Exact wording is required: transcribe all the entries and leave the images out.

----------

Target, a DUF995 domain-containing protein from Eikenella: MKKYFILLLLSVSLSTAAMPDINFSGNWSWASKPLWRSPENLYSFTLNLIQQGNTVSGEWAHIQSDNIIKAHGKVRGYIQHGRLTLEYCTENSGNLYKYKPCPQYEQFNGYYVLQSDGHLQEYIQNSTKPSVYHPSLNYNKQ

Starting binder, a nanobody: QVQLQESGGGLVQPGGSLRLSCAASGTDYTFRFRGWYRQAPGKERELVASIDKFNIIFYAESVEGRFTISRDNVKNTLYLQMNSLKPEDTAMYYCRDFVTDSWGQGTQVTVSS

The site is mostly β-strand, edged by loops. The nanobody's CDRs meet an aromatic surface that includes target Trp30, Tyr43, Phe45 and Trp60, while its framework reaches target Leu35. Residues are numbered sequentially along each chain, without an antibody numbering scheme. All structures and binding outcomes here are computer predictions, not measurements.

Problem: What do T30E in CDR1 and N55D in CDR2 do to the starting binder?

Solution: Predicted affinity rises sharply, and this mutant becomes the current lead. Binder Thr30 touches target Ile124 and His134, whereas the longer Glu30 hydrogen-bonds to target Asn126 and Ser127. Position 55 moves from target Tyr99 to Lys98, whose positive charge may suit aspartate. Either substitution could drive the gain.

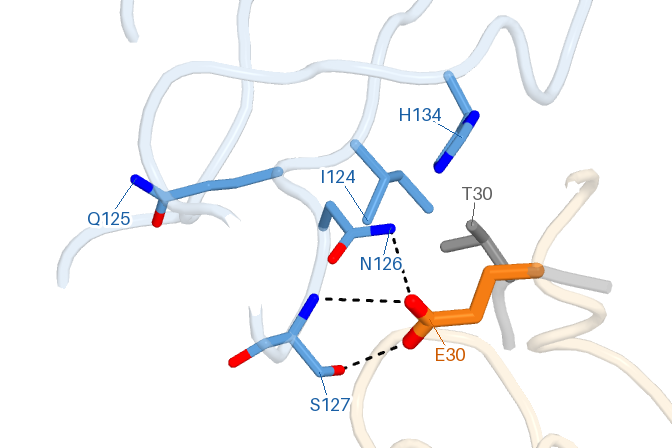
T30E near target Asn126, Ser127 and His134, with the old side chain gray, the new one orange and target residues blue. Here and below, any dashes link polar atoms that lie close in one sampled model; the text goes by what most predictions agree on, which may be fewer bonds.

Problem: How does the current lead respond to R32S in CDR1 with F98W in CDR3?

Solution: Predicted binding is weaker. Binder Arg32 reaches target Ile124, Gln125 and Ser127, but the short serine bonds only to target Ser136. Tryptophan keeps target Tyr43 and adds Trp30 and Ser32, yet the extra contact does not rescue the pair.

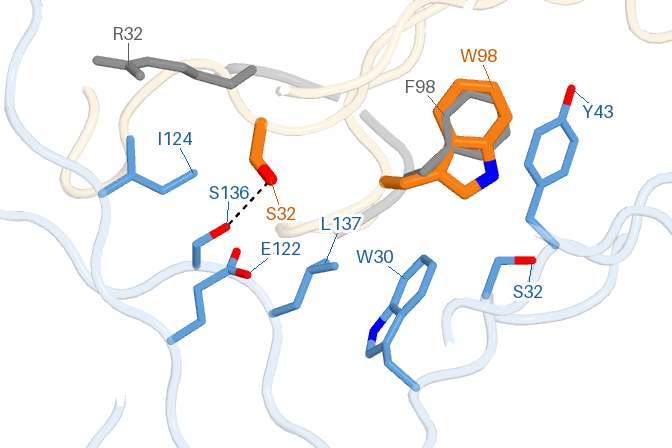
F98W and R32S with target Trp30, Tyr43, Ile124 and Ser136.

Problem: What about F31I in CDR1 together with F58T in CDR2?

----------

**SOLUTION BELOW:**
Target, a DUF995 domain-containing protein from Eikenella: MKKYFILLLLSVSLSTAAMPDINFSGNWSWASKPLWRSPENLYSFTLNLIQQGNTVSGEWAHIQSDNIIKAHGKVRGYIQHGRLTLEYCTENSGNLYKYKPCPQYEQFNGYYVLQSDGHLQEYIQNSTKPSVYHPSLNYNKQ

Starting binder, a nanobody: QVQLQESGGGLVQPGGSLRLSCAASGTDYTFRFRGWYRQAPGKERELVASIDKFNIIFYAESVEGRFTISRDNVKNTLYLQMNSLKPEDTAMYYCRDFVTDSWGQGTQVTVSS

The site is mostly β-strand, edged by loops. The nanobody's CDRs meet an aromatic surface that includes target Trp30, Tyr43, Phe45 and Trp60, while its framework reaches target Leu35. Residues are numbered sequentially along each chain, without an antibody numbering scheme. All structures and binding outcomes here are computer predictions, not measurements.

Problem: What do T30E in CDR1 and N55D in CDR2 do to the starting binder?

Solution: Predicted affinity rises sharply, and this mutant becomes the current lead. Binder Thr30 touches target Ile124 and His134, whereas the longer Glu30 hydrogen-bonds to target Asn126 and Ser127. Position 55 moves from target Tyr99 to Lys98, whose positive charge may suit aspartate. Either substitution could drive the gain.

T30E near target Asn126, Ser127 and His134, with the old side chain gray, the new one orange and target residues blue. Here and below, any dashes link polar atoms that lie close in one sampled model; the text goes by what most predictions agree on, which may be fewer bonds.

Problem: How does the current lead respond to R32S in CDR1 with F98W in CDR3?

Solution: Predicted binding is weaker. Binder Arg32 reaches target Ile124, Gln125 and Ser127, but the short serine bonds only to target Ser136. Tryptophan keeps target Tyr43 and adds Trp30 and Ser32, yet the extra contact does not rescue the pair.

F98W and R32S with target Trp30, Tyr43, Ile124 and Ser136.

Problem: What about F31I in CDR1 together with F58T in CDR2?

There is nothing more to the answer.